**Problem details:**
Copy out each line of the data holding "best".

Available data section start

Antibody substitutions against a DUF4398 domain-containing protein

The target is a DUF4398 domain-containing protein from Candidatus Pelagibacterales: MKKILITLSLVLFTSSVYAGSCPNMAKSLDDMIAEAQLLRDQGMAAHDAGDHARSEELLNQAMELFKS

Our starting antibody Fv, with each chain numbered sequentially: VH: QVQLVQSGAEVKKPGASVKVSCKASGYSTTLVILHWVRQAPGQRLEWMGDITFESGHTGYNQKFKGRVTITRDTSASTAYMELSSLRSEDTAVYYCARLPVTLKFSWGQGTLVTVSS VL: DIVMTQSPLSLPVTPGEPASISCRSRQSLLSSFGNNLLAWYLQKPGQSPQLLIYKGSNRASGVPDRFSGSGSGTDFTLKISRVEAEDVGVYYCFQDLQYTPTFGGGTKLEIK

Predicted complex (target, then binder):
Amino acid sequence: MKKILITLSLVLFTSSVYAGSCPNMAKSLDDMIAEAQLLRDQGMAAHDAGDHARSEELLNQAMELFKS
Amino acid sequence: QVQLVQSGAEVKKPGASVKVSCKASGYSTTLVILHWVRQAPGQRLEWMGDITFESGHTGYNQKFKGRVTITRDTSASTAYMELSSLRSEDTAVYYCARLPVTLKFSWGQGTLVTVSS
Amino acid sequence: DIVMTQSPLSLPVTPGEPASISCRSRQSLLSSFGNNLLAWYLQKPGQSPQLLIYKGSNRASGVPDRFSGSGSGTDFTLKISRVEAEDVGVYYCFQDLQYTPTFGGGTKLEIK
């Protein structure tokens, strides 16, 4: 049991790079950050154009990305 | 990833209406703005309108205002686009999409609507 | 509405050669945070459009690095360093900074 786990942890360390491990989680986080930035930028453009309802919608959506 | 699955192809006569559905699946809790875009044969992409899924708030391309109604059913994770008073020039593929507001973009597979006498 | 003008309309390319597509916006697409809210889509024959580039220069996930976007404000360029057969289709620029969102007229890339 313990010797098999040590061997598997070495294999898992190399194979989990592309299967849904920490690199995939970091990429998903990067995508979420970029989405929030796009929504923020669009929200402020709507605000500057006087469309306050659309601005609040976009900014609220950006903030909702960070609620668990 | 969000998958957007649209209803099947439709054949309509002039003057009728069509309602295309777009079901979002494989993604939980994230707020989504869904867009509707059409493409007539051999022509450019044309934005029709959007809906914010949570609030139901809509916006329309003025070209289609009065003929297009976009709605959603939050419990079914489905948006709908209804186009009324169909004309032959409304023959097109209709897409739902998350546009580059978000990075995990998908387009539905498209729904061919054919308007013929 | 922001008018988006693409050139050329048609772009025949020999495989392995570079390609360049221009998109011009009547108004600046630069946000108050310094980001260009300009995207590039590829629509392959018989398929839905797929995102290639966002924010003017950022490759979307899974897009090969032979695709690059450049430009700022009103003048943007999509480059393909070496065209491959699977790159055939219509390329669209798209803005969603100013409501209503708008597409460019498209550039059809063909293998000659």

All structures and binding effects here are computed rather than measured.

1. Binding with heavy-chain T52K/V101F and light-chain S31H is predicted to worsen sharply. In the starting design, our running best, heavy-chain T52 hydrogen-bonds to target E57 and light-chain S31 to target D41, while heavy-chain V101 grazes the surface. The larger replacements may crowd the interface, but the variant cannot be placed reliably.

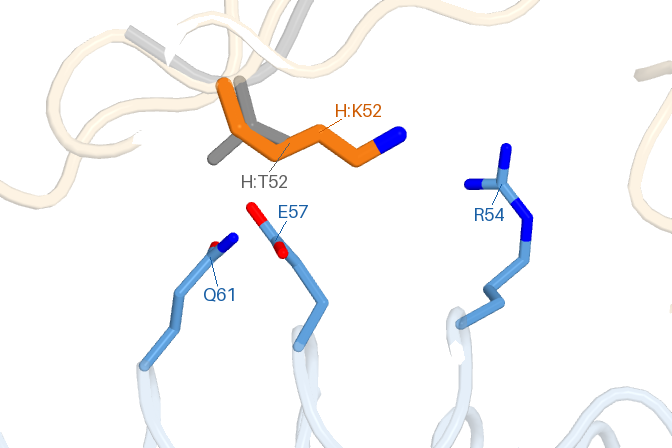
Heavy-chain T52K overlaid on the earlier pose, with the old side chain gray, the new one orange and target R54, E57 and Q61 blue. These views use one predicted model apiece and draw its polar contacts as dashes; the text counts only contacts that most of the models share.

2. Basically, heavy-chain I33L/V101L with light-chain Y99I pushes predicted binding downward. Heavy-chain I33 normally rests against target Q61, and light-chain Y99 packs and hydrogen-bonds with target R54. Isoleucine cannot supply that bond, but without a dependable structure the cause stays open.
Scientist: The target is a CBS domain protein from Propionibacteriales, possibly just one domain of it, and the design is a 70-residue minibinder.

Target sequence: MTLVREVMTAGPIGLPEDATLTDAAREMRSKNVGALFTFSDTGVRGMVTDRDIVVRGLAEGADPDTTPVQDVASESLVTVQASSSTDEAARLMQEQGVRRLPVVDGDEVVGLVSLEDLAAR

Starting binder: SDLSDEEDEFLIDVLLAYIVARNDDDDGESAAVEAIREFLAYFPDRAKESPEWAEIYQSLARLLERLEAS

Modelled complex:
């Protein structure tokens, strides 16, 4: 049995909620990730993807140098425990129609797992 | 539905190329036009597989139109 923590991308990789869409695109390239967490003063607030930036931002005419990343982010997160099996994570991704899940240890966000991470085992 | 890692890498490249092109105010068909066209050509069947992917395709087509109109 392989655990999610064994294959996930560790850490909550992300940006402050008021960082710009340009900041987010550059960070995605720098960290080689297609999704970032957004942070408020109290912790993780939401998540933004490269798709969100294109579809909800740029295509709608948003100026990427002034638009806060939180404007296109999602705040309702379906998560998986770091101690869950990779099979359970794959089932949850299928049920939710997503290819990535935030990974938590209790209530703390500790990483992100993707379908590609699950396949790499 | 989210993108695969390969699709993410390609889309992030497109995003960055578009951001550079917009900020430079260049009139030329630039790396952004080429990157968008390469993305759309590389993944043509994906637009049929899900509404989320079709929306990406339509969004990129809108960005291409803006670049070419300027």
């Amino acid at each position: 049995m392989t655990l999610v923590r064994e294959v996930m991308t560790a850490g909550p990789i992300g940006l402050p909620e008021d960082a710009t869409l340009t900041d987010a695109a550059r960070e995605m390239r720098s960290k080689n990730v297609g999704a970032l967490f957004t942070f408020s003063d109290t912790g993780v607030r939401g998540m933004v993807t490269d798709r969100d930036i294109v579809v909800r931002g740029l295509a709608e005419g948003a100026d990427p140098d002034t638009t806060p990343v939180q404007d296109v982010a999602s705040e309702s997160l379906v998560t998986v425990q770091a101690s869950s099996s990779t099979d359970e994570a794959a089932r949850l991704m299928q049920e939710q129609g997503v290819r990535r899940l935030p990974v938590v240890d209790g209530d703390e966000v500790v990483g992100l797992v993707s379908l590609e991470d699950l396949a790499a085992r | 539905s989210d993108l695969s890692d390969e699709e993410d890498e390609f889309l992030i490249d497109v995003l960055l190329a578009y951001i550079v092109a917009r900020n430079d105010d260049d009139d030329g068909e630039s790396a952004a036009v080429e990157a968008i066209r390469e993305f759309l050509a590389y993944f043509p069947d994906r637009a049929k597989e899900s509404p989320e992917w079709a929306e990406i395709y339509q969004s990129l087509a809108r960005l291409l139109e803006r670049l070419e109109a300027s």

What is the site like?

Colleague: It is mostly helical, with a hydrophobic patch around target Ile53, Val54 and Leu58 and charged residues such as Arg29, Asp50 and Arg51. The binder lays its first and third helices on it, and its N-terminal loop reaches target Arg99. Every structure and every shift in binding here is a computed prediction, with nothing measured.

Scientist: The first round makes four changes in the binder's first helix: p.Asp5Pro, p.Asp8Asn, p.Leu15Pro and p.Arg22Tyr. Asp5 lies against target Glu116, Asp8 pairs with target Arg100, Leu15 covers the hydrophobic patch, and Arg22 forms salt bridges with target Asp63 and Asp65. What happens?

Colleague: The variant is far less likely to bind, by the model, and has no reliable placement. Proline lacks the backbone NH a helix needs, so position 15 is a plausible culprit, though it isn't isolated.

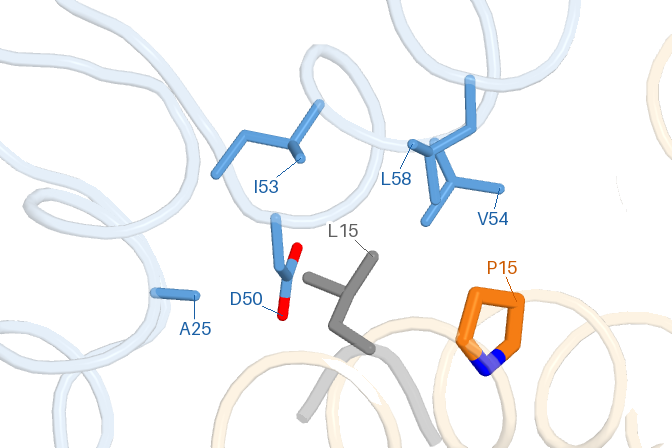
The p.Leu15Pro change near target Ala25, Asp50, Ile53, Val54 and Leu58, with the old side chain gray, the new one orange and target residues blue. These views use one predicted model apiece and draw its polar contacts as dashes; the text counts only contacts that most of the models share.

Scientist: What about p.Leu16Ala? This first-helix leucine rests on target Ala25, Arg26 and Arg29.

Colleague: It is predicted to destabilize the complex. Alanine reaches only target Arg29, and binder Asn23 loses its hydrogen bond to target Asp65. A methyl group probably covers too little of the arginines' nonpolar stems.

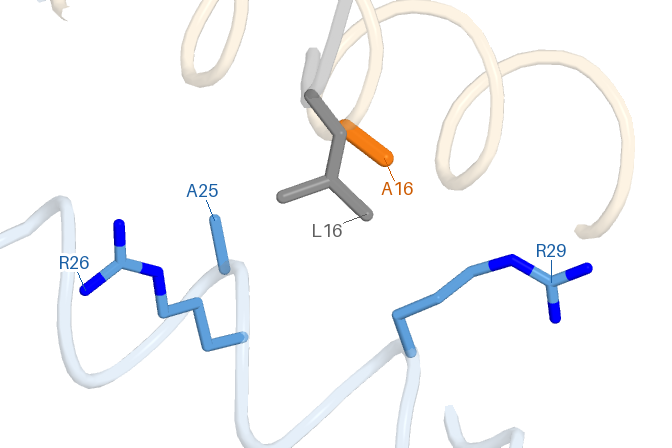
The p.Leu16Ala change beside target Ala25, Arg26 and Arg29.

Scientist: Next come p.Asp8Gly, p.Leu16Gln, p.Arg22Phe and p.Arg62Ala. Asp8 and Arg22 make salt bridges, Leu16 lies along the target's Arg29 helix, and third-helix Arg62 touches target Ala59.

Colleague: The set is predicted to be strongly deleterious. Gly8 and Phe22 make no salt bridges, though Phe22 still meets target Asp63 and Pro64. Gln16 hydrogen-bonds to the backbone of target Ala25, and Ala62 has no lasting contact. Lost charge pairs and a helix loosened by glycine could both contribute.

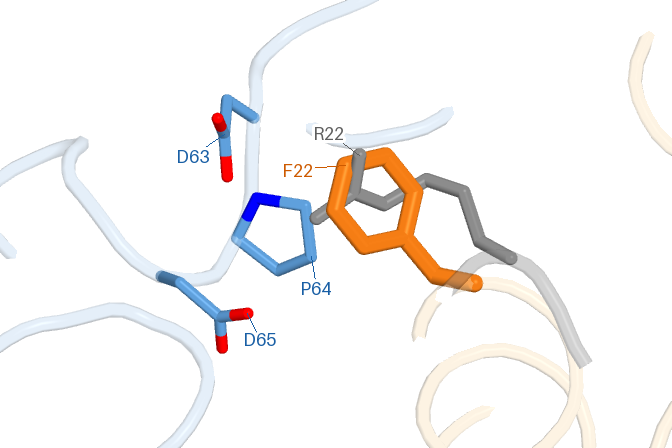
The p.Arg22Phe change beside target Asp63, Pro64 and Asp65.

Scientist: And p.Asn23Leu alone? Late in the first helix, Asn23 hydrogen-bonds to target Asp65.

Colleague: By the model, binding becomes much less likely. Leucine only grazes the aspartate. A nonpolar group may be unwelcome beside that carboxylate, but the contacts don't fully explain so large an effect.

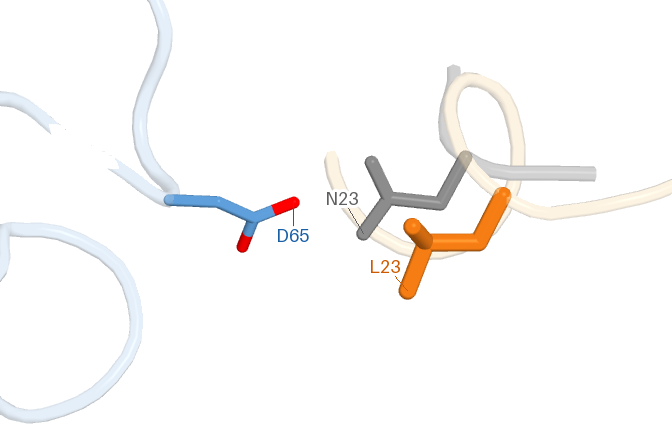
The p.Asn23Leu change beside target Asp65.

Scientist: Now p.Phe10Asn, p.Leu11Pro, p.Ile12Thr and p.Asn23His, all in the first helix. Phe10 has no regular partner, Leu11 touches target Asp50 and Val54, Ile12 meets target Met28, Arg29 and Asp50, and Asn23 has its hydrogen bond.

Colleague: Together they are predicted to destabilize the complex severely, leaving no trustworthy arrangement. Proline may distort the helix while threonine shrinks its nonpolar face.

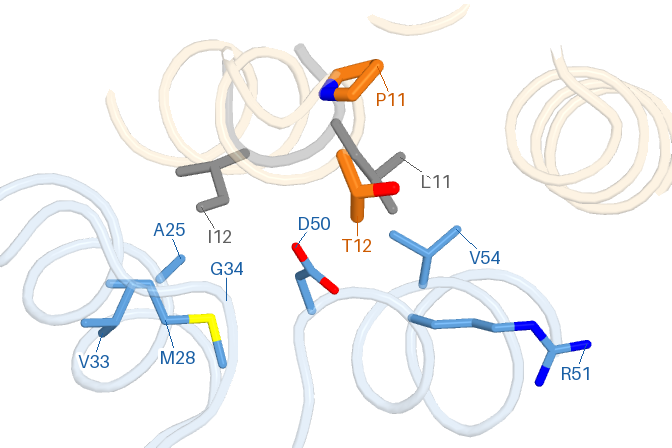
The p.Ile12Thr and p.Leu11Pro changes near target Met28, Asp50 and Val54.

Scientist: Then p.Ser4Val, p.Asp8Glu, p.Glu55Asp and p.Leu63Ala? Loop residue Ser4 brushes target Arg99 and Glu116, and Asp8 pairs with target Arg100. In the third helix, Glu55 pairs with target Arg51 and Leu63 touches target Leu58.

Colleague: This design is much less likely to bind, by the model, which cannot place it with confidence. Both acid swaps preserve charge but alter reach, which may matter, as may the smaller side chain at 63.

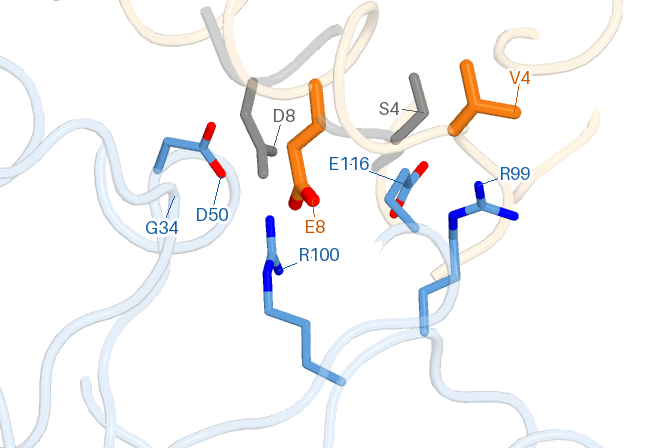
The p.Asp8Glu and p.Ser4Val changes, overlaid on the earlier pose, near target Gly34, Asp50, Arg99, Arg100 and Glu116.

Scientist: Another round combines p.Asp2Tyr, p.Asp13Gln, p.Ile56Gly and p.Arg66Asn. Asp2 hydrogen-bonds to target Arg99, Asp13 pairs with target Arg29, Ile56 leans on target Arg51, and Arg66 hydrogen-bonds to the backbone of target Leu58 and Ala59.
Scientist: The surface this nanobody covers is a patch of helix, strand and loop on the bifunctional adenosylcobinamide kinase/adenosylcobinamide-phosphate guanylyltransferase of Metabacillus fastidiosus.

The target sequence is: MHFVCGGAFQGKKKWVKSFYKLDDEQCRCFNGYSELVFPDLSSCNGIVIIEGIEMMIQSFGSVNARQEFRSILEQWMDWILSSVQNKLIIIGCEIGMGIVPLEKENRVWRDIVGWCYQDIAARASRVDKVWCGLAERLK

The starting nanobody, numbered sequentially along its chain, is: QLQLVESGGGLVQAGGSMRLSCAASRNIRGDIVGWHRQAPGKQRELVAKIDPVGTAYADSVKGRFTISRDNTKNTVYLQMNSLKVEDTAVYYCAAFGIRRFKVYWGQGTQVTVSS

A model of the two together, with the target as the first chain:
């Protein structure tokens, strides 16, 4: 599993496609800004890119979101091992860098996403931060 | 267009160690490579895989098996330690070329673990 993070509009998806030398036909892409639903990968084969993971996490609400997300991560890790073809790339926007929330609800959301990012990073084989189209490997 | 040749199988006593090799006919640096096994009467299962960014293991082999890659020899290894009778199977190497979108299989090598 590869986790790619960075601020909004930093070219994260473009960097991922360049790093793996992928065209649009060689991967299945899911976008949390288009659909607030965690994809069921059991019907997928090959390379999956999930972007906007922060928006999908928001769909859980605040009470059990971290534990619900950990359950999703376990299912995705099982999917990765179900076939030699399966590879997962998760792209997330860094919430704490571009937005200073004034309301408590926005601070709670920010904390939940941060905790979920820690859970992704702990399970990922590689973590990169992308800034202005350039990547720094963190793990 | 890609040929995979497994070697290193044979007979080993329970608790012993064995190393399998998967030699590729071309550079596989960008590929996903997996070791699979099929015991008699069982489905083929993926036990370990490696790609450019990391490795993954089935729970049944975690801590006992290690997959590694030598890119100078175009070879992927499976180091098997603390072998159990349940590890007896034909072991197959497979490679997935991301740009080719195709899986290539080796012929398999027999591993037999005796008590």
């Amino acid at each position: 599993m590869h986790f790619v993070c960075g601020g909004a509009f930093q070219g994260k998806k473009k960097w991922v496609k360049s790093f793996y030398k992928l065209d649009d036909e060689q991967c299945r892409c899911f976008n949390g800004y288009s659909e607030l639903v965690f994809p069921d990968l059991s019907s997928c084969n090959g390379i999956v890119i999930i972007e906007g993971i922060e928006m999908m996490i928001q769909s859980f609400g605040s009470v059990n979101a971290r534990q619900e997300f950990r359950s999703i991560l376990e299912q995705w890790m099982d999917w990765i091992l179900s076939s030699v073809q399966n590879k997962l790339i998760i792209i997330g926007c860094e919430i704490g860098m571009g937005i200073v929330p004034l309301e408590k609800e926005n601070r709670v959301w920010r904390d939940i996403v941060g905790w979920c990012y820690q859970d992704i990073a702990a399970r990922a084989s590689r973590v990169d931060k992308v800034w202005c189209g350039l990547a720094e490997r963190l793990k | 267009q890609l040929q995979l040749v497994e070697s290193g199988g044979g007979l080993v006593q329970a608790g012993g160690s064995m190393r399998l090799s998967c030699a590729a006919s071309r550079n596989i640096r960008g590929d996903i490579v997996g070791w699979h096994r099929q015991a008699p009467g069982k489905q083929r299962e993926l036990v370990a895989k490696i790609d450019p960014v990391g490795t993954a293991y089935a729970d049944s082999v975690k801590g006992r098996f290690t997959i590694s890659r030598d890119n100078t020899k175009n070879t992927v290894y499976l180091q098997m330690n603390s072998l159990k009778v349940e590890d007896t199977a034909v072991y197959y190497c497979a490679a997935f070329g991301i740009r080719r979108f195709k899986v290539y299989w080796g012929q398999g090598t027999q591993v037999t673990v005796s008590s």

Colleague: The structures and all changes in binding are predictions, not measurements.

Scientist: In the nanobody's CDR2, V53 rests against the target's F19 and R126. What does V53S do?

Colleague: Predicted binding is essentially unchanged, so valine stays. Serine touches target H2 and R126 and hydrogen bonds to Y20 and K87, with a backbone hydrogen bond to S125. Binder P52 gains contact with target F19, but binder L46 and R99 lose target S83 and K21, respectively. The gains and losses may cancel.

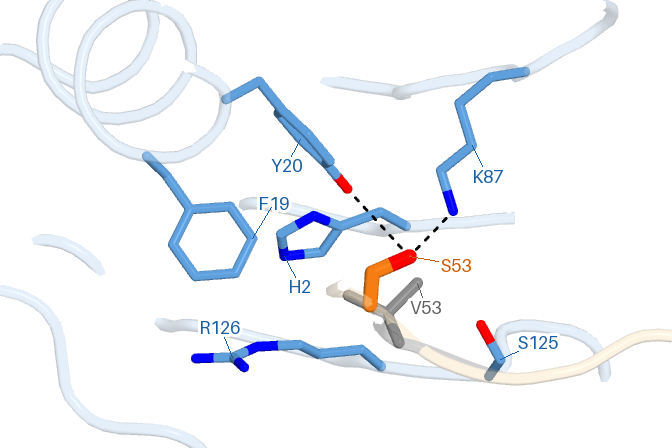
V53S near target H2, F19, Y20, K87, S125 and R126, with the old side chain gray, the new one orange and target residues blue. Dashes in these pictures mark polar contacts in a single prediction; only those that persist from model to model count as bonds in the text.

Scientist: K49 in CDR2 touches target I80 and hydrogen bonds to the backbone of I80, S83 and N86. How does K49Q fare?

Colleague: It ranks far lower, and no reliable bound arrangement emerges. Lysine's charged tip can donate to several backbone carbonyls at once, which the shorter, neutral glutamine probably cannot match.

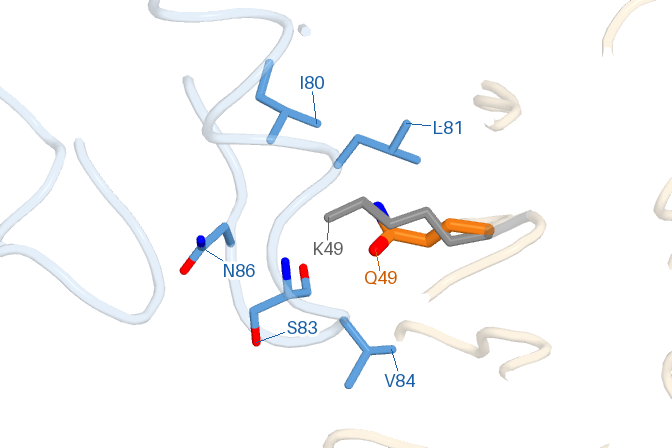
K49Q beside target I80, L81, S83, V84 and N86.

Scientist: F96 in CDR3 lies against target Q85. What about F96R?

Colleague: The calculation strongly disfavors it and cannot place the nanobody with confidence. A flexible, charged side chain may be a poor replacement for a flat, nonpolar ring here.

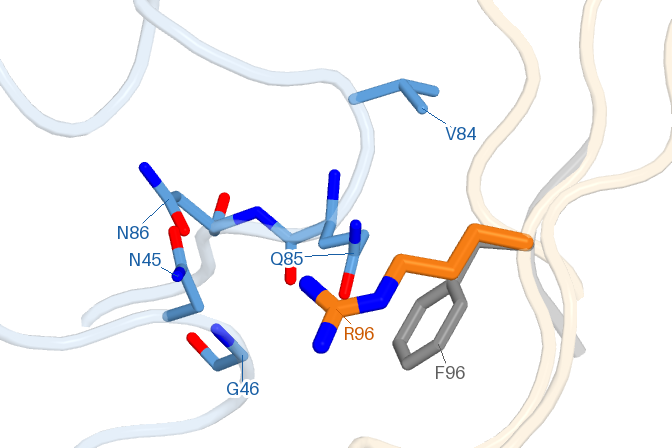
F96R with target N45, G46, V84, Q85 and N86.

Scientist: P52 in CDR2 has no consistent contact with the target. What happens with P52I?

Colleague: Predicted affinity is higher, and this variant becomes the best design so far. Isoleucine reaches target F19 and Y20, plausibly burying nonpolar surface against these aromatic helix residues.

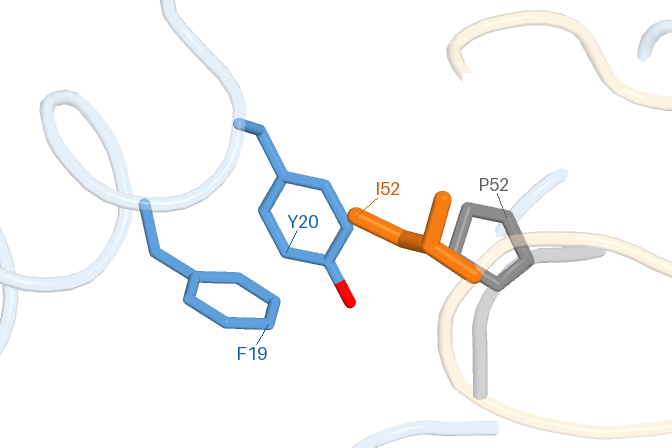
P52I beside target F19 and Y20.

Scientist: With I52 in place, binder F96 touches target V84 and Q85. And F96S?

Available data section end

**Result of this task:**
1. Binding with heavy-chain T52K/V101F and light-chain S31H is predicted to worsen sharply. In the starting design, our running best, heavy-chain T52 hydrogen-bonds to target E57 and light-chain S31 to target D41, while heavy-chain V101 grazes the surface. The larger replacements may crowd the interface, but the variant cannot be placed reliably.
Colleague: Predicted affinity is higher, and this variant becomes the best design so far. Isoleucine reaches target F19 and Y20, plausibly burying nonpolar surface against these aromatic helix residues.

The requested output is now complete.